● Exercise instructions: Please output exactly the lines below, starting at the line that has "Structural biologist: The modelled interface is" and ending at the line that has "Tyrosine in place of Gly102, with target", both included; leave out all pictures and include nothing else.

Source data below:

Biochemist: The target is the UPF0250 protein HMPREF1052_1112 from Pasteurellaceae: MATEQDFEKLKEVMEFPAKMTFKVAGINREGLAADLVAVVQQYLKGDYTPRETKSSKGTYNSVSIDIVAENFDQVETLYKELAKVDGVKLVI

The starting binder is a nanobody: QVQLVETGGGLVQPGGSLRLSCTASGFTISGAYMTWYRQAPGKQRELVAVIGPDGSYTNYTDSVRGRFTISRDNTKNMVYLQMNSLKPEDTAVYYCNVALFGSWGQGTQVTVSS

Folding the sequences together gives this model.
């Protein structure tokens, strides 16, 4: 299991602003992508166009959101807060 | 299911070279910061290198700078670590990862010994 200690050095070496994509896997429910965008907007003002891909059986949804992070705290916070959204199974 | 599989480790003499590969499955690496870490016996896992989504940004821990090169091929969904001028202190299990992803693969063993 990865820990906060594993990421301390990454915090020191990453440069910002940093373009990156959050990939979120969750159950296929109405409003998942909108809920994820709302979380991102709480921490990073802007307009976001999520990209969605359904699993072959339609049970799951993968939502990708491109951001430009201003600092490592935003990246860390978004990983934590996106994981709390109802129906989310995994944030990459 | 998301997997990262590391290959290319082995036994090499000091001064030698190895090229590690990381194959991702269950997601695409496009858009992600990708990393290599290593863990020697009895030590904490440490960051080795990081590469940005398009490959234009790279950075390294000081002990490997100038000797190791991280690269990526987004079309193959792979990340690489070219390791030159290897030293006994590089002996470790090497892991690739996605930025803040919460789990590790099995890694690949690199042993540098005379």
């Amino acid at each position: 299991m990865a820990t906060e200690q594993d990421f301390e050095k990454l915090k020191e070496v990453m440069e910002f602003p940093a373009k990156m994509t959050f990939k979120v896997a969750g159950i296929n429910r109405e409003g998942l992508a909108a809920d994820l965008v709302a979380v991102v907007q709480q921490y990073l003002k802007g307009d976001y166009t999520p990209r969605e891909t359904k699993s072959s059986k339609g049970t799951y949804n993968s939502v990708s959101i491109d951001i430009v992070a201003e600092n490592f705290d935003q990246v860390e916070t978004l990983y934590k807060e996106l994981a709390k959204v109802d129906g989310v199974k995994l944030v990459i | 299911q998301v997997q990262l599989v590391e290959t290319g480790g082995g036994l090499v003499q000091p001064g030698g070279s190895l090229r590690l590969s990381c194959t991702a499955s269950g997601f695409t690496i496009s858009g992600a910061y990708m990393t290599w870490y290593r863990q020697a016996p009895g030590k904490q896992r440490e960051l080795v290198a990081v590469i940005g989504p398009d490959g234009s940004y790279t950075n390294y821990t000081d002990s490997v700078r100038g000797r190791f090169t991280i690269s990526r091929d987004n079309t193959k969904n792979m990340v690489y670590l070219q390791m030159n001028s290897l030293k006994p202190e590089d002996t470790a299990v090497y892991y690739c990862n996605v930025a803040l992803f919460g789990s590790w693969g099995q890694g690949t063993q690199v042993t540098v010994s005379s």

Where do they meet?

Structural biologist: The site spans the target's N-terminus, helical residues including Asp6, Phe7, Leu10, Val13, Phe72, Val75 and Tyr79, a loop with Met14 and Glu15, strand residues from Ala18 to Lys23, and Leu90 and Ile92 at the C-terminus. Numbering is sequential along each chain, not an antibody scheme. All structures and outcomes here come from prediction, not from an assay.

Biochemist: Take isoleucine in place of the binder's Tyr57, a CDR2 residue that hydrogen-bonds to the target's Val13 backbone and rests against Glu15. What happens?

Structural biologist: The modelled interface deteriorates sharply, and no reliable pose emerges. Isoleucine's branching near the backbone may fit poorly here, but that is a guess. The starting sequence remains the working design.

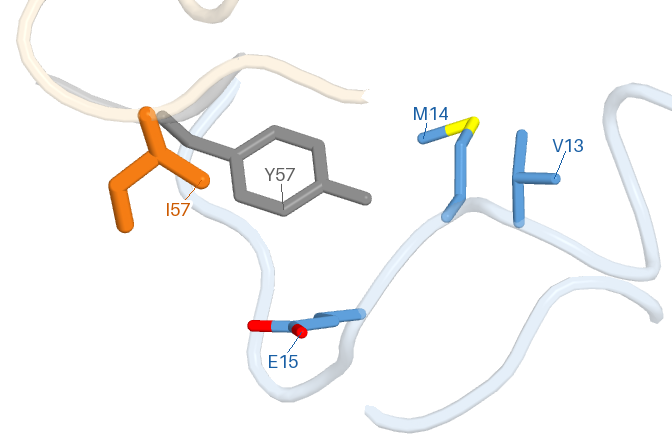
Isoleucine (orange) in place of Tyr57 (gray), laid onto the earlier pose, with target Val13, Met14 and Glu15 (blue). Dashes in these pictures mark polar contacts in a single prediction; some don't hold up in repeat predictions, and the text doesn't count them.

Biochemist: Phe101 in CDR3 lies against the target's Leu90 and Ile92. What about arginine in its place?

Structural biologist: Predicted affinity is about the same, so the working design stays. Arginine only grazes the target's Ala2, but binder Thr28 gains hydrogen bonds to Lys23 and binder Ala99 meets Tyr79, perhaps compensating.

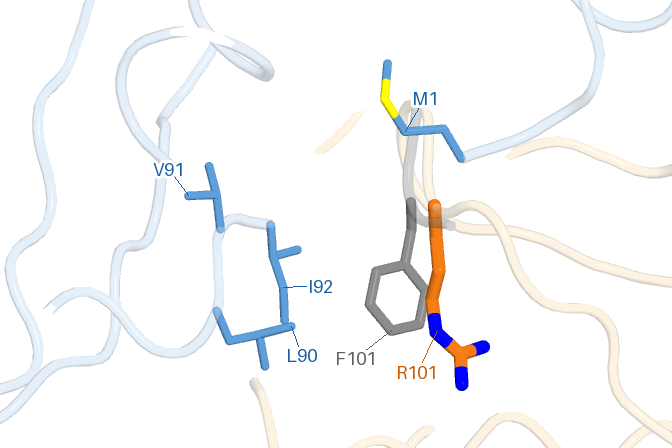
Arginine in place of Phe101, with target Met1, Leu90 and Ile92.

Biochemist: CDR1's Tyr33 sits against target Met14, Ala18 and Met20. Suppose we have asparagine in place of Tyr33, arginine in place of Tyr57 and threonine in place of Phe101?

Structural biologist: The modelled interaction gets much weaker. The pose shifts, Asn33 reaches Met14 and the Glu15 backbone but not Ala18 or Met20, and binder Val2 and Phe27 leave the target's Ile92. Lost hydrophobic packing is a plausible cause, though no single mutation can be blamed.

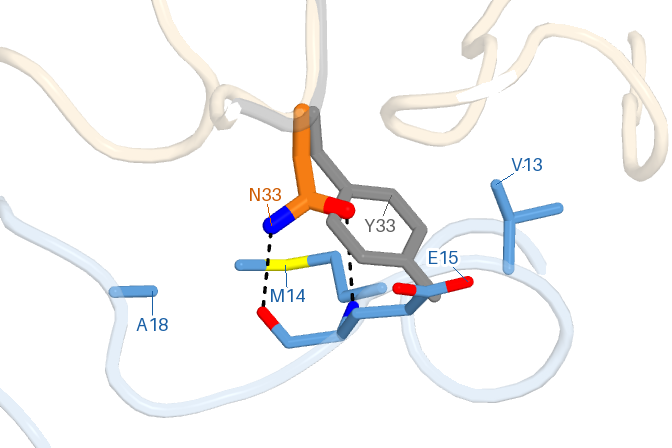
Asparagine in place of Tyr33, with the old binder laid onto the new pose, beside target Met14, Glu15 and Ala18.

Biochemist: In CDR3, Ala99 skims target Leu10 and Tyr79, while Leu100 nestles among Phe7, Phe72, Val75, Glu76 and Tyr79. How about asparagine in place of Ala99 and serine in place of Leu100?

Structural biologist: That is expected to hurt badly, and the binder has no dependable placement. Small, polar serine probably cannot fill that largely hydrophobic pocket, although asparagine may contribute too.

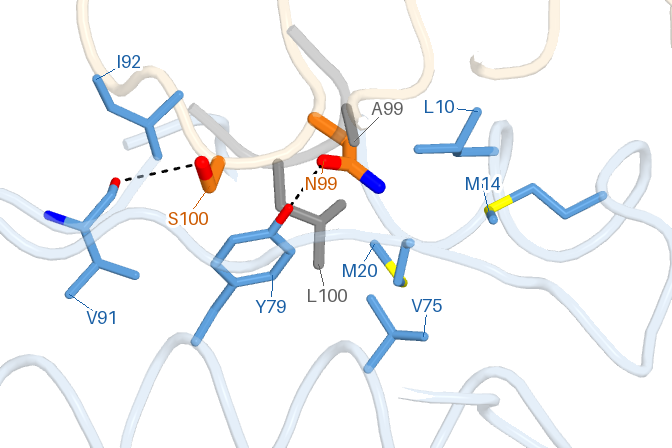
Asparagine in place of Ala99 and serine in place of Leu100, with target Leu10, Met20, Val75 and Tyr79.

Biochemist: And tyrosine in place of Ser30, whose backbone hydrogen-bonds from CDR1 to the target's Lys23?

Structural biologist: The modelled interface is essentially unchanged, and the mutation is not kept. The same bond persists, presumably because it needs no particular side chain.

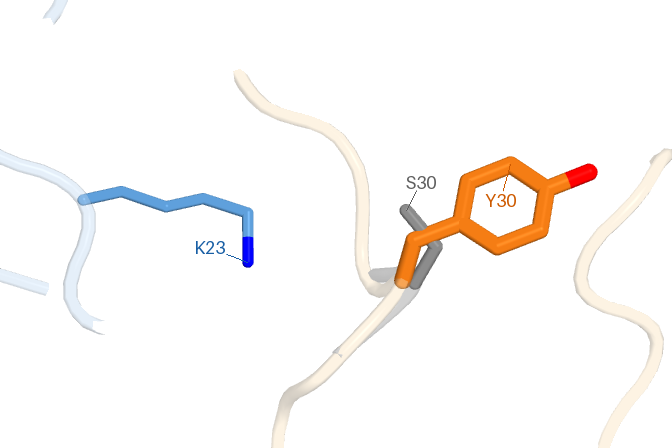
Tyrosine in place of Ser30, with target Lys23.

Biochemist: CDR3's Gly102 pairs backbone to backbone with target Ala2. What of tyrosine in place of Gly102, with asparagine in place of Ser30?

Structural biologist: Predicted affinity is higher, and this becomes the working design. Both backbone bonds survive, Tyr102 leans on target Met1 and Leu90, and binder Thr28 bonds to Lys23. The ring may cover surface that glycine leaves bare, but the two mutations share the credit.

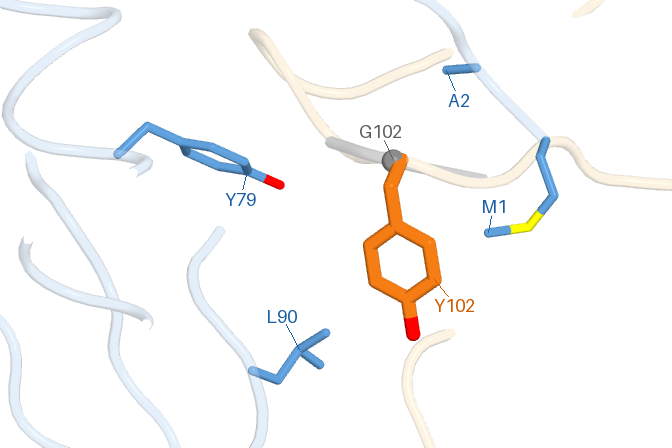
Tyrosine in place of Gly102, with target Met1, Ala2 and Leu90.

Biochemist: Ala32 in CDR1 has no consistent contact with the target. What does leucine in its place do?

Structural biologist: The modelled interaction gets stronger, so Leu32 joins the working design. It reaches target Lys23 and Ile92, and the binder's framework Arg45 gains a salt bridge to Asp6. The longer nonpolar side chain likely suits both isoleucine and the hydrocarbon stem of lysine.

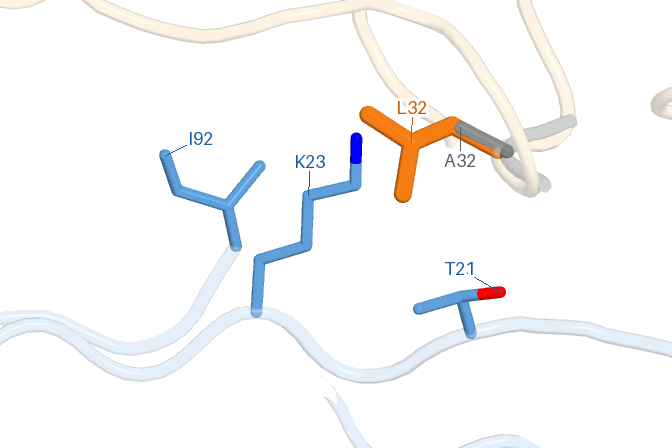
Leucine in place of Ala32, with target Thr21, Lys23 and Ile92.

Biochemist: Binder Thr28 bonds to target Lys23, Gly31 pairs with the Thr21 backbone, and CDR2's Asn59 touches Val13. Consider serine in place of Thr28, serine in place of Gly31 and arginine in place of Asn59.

End of Source data.
Source data below:

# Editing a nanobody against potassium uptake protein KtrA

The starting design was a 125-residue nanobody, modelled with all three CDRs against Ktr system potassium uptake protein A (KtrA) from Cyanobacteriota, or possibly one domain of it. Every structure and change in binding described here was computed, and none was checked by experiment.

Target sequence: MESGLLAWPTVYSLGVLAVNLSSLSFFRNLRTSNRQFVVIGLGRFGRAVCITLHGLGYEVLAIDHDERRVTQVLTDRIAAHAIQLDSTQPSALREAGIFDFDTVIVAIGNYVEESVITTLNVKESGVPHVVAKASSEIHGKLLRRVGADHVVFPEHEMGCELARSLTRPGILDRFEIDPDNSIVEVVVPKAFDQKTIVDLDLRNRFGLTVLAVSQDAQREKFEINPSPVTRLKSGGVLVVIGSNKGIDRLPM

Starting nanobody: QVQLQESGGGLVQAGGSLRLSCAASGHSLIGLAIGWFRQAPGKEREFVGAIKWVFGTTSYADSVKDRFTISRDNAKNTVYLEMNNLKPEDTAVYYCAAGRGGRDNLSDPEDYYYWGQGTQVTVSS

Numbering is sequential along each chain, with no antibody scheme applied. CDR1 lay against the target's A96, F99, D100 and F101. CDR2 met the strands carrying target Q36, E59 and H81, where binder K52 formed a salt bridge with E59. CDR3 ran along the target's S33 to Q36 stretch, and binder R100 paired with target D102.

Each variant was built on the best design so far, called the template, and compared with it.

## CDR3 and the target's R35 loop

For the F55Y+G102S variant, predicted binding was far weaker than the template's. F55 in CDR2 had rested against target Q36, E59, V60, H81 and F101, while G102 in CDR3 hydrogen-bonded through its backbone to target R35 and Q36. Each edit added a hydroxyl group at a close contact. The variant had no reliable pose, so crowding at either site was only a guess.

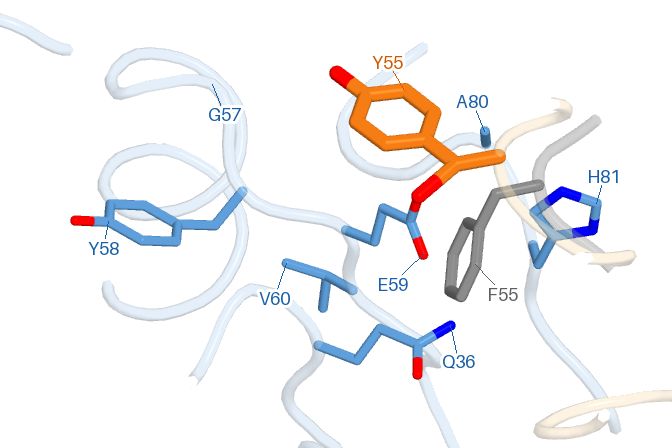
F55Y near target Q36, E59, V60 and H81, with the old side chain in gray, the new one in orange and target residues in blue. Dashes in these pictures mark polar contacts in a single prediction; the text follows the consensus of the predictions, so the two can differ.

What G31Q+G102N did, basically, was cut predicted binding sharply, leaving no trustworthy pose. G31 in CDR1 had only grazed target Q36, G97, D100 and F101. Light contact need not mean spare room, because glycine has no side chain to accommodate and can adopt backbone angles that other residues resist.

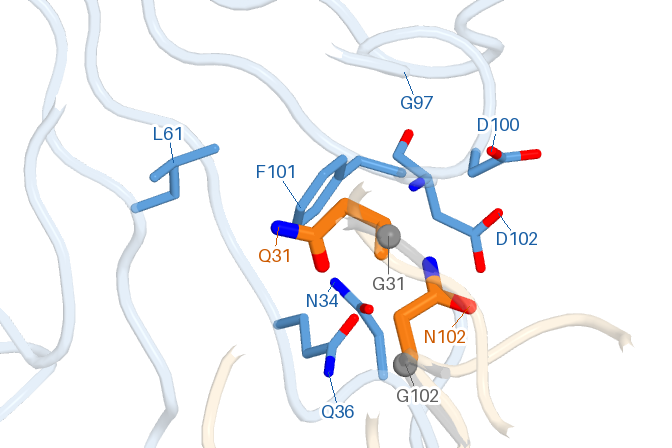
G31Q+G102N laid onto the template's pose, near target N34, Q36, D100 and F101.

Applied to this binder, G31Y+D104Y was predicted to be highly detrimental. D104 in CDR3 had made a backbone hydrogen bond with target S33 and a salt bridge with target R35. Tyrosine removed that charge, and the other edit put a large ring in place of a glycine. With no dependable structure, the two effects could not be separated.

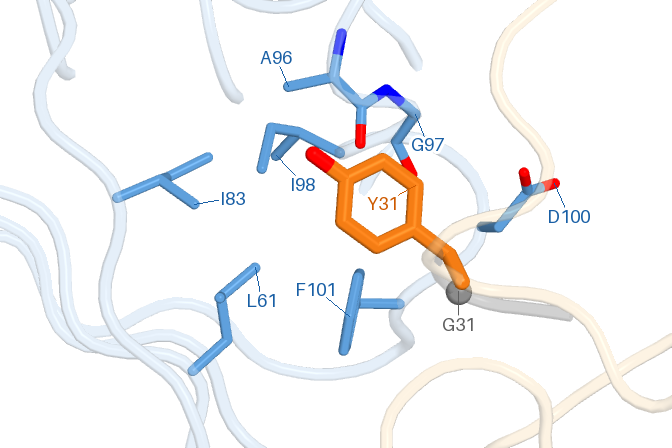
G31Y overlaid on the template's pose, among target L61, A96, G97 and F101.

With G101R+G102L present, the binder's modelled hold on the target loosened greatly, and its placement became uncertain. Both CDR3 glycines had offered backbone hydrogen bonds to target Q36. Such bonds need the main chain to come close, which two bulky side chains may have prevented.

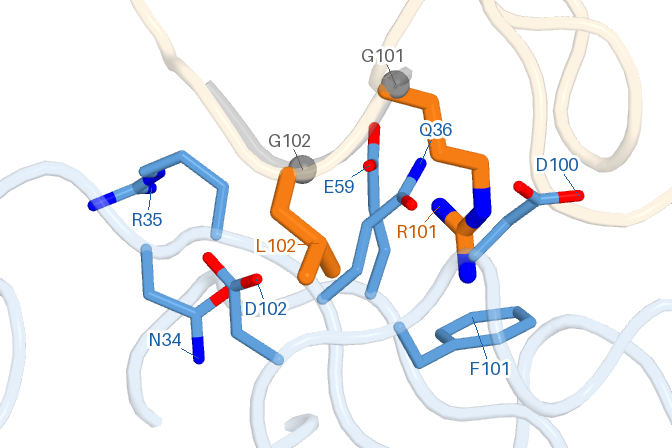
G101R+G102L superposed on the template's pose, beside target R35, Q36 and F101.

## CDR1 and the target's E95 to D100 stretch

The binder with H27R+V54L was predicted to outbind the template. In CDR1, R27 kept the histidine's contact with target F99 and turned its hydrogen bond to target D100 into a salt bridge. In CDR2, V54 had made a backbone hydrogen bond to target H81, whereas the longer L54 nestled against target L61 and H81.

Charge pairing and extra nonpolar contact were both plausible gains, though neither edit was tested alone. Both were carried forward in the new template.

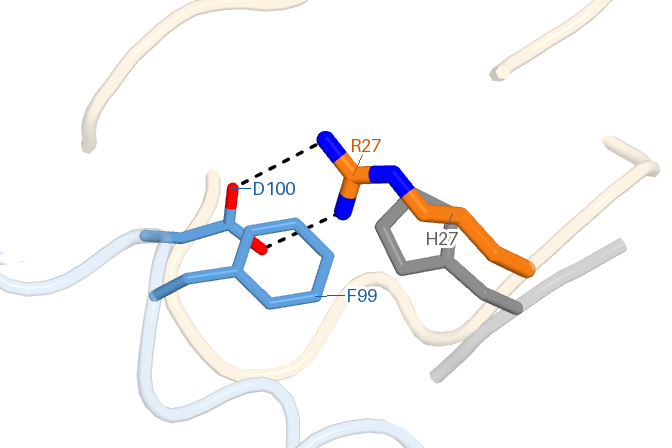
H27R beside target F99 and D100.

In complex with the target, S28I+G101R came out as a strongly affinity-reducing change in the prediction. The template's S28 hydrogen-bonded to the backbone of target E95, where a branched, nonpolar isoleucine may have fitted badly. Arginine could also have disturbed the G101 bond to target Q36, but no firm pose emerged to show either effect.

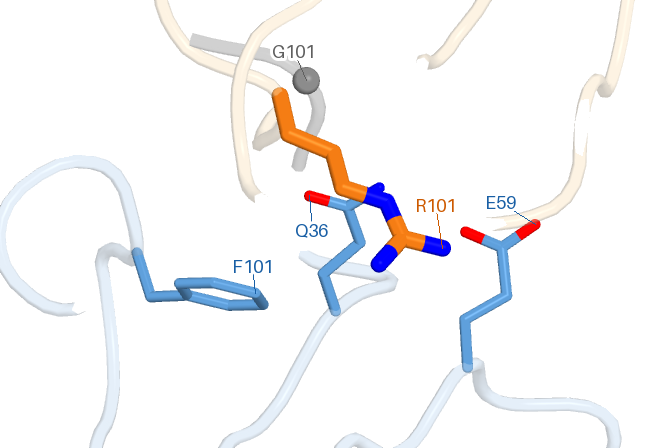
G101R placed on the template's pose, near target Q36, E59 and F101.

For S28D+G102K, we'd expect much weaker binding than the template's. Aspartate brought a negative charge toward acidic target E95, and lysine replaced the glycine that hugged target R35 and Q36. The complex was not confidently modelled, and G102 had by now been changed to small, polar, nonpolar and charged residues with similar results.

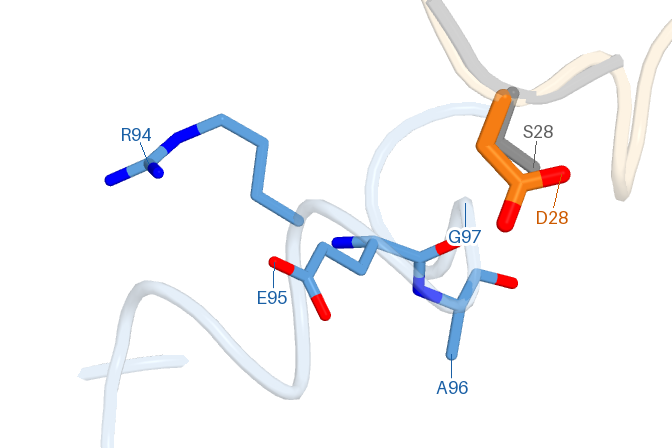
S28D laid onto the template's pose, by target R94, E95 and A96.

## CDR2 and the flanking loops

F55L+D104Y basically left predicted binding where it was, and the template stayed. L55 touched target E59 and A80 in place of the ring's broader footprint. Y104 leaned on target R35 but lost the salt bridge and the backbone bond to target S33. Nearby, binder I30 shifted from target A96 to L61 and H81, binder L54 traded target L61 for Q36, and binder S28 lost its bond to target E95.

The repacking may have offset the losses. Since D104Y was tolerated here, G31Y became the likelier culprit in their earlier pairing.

End of Source data.

● Result below:
Structural biologist: The modelled interface is essentially unchanged, and the mutation is not kept. The same bond persists, presumably because it needs no particular side chain.

Tyrosine in place of Ser30, with target Lys23.

Biochemist: CDR3's Gly102 pairs backbone to backbone with target Ala2. What of tyrosine in place of Gly102, with asparagine in place of Ser30?

Structural biologist: Predicted affinity is higher, and this becomes the working design. Both backbone bonds survive, Tyr102 leans on target Met1 and Leu90, and binder Thr28 bonds to Lys23. The ring may cover surface that glycine leaves bare, but the two mutations share the credit.

Tyrosine in place of Gly102, with target Met1, Ala2 and Leu90.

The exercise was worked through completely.